### Task to carry out
Give only the number of lines in these records that include "MDRELTERLRVIRLFDTYGRLLSIRQQRLLRLYYHDDLSLSEIAEQDEVTRQAVFDALHRSTEELERLEASLQVMESRRQLIGRLNALATALRRLRERVGADVVAEVEQELDALRRTAG".

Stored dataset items
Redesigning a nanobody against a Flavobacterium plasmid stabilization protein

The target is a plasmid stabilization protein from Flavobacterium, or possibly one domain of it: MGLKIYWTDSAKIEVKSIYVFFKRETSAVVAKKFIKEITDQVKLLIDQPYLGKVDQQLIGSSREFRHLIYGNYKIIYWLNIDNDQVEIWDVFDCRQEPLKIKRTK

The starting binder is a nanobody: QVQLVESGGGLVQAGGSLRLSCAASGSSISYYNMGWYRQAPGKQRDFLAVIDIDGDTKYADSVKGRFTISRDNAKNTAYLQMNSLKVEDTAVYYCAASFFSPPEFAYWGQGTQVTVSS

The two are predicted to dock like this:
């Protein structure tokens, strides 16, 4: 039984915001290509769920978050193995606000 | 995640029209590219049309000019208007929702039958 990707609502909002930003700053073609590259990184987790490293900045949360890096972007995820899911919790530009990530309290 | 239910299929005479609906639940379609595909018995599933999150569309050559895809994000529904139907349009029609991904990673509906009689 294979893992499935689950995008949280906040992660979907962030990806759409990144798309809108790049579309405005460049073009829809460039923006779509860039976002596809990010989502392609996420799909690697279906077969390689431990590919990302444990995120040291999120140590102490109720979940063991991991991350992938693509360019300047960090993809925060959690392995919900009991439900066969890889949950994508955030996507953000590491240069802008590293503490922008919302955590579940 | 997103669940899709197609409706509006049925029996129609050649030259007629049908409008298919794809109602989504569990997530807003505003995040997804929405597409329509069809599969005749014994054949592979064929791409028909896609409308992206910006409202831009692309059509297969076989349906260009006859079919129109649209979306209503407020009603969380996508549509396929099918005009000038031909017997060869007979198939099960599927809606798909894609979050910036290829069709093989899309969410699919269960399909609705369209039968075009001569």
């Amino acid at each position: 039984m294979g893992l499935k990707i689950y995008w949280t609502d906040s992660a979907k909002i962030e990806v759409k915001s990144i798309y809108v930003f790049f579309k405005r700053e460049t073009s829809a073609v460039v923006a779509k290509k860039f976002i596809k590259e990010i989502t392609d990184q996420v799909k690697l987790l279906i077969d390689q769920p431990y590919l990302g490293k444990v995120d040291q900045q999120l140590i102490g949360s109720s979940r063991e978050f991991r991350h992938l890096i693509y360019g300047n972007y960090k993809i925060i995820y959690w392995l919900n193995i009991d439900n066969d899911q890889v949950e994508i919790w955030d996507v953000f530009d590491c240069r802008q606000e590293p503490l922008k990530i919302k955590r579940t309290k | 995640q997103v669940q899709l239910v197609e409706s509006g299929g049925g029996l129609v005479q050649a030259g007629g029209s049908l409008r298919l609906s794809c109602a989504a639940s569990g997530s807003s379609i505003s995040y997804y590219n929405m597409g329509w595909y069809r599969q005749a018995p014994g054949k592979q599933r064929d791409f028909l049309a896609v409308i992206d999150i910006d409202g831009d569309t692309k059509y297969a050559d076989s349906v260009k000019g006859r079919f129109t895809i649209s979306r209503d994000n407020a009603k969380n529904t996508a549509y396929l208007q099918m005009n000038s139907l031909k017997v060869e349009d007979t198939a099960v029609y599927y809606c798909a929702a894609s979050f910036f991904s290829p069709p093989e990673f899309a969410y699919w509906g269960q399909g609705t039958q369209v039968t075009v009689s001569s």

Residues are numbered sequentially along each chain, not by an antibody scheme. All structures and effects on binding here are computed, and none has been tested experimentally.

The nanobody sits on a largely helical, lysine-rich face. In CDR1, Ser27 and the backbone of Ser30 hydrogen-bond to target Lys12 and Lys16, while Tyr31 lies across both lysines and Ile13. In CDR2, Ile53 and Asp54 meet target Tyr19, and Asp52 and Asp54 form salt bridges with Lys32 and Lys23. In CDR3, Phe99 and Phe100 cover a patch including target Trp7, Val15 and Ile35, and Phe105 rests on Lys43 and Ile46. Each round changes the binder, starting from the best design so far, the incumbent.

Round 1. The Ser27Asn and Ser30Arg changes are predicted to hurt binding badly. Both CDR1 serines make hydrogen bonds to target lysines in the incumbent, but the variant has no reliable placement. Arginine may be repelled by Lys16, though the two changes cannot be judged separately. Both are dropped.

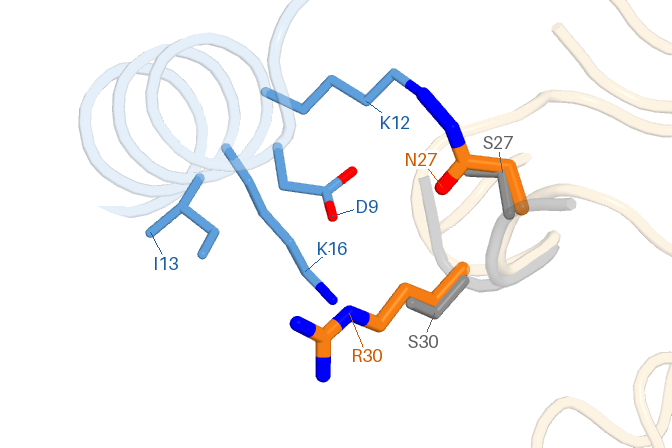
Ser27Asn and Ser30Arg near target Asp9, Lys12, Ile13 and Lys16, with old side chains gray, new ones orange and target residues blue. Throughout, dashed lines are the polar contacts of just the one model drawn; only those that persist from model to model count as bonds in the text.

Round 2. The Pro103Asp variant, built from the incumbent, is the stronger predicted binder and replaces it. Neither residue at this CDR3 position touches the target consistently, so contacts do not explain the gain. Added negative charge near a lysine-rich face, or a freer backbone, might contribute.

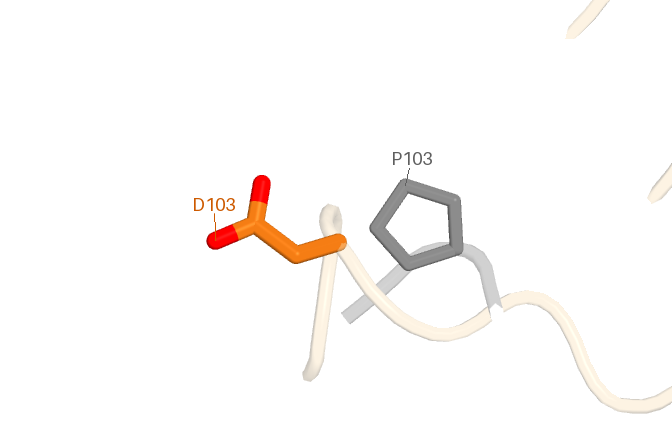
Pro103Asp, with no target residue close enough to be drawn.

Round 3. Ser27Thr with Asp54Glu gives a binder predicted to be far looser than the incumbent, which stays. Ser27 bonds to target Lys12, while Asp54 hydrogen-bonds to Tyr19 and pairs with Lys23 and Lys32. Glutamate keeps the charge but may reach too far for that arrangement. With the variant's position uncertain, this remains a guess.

---

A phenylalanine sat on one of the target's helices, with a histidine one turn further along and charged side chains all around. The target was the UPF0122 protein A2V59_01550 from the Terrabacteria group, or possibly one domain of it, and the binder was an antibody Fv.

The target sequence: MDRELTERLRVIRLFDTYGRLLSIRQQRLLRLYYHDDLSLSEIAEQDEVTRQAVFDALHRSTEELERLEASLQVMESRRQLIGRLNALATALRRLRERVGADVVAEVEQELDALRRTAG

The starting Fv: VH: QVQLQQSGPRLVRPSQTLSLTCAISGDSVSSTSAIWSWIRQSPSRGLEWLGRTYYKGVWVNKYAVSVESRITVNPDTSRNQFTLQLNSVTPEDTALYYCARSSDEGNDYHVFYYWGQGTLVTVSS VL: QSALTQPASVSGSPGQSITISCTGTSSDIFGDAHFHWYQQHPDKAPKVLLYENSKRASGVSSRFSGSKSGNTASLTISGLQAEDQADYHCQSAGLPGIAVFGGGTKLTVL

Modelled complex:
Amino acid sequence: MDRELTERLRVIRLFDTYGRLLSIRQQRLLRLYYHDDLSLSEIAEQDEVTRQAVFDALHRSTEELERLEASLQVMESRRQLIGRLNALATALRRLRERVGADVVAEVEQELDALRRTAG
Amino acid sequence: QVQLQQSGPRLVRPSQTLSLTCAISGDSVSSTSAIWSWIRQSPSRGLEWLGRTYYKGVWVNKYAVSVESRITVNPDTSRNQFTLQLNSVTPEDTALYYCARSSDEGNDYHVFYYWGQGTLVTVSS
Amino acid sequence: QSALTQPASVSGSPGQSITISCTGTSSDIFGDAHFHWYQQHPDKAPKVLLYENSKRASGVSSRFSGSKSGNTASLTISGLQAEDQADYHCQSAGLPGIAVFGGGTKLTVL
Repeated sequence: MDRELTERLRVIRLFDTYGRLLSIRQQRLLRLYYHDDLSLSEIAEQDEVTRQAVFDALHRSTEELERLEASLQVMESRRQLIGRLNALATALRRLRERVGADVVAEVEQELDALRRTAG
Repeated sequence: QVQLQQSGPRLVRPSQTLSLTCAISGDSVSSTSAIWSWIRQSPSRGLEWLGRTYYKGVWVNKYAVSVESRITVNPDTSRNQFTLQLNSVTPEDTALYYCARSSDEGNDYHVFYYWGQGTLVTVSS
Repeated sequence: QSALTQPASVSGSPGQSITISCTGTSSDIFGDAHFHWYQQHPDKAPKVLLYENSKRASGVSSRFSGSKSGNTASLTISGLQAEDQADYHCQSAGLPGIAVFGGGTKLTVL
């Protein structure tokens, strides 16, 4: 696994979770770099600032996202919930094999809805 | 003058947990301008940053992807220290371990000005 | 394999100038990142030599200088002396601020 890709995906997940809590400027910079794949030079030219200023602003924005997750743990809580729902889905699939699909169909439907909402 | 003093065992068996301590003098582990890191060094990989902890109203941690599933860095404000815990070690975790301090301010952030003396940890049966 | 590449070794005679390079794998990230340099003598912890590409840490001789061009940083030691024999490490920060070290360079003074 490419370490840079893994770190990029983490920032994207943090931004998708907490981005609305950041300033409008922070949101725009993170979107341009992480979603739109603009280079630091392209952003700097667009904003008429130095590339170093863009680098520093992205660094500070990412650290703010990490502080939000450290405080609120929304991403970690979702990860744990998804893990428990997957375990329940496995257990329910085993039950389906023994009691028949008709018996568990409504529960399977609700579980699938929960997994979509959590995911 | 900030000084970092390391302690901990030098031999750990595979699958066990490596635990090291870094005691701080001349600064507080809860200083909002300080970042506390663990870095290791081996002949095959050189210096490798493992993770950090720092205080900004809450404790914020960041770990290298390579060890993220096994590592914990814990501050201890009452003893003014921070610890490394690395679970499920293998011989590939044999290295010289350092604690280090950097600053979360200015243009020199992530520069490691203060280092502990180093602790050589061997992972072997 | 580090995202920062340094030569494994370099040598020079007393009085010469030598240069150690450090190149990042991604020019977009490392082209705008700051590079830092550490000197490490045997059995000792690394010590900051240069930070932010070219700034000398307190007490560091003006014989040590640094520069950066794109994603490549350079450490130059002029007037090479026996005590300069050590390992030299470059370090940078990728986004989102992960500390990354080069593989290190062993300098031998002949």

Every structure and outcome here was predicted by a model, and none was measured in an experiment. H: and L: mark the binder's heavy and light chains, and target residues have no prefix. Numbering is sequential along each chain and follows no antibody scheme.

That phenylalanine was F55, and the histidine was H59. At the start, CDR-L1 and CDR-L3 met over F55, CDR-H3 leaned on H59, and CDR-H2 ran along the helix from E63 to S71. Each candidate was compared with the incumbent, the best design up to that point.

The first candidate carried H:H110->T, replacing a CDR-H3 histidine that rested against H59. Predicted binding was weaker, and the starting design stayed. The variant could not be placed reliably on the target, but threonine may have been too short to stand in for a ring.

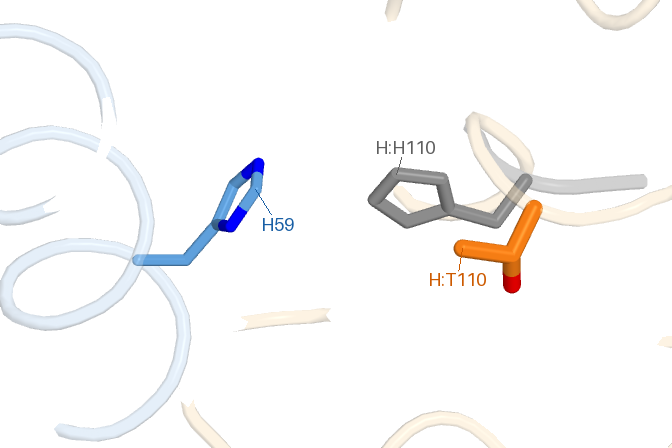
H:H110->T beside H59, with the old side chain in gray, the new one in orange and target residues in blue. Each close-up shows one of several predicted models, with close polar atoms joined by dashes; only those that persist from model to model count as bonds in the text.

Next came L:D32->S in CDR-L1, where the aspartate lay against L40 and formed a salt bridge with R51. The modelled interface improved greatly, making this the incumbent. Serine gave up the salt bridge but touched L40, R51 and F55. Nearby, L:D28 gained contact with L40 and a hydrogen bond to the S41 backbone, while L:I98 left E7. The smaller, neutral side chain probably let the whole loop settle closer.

---

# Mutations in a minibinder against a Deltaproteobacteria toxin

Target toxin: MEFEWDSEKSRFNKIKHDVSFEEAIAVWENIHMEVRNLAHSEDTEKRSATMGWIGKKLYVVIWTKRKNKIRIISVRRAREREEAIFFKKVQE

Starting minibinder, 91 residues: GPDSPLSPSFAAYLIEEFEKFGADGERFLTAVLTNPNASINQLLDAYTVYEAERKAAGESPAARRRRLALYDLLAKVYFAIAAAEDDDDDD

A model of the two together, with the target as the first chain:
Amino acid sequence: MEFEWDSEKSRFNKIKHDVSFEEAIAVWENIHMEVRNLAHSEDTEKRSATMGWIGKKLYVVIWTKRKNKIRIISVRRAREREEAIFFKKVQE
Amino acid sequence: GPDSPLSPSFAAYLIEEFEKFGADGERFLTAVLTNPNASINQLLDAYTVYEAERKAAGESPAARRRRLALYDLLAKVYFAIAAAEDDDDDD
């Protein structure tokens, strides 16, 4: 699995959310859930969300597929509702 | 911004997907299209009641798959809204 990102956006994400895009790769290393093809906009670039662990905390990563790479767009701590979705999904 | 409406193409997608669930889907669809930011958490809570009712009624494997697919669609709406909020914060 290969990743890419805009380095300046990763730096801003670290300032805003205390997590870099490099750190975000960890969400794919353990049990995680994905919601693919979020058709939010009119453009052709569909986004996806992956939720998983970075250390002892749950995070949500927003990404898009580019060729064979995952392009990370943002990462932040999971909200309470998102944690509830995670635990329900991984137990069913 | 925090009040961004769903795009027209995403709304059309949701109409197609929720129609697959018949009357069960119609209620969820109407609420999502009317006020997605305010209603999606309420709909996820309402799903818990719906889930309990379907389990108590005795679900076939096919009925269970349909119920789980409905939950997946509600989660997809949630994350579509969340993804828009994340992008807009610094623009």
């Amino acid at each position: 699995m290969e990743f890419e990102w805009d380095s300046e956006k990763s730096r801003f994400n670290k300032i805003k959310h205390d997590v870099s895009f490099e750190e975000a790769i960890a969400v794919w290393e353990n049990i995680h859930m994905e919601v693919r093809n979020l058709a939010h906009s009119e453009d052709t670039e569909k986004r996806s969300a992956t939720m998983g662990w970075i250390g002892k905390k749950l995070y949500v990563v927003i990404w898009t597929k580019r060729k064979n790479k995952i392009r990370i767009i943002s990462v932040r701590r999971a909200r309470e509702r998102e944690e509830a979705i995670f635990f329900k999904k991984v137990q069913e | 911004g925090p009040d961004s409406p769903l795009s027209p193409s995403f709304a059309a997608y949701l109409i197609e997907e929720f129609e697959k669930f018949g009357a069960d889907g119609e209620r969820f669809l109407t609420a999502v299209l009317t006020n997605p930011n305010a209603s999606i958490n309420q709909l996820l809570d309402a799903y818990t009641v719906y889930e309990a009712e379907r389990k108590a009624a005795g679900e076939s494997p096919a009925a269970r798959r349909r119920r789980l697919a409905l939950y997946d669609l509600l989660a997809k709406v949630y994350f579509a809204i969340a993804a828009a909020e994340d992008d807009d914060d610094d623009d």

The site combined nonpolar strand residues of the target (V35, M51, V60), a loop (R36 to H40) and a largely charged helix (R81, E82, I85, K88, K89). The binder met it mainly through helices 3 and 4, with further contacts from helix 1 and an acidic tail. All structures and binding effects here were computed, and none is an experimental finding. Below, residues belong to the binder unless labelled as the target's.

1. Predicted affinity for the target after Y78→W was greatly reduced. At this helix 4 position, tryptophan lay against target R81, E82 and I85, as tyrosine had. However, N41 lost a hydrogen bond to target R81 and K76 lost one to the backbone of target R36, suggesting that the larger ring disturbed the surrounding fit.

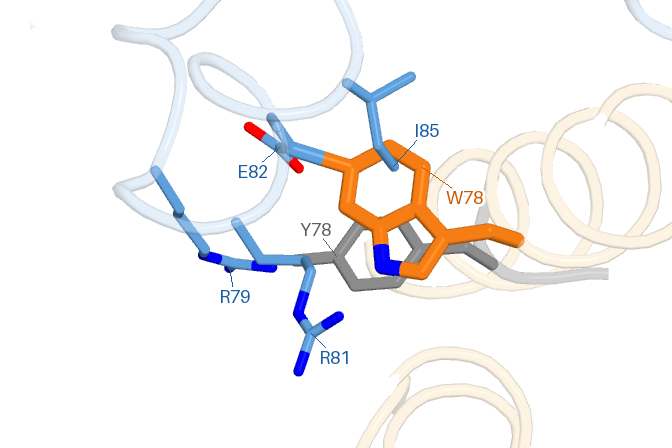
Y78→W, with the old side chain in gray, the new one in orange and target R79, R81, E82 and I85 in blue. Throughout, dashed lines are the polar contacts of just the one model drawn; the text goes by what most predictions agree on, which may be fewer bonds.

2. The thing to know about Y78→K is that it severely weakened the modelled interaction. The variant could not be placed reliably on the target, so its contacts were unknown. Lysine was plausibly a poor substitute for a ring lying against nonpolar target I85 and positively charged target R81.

### Answer below
3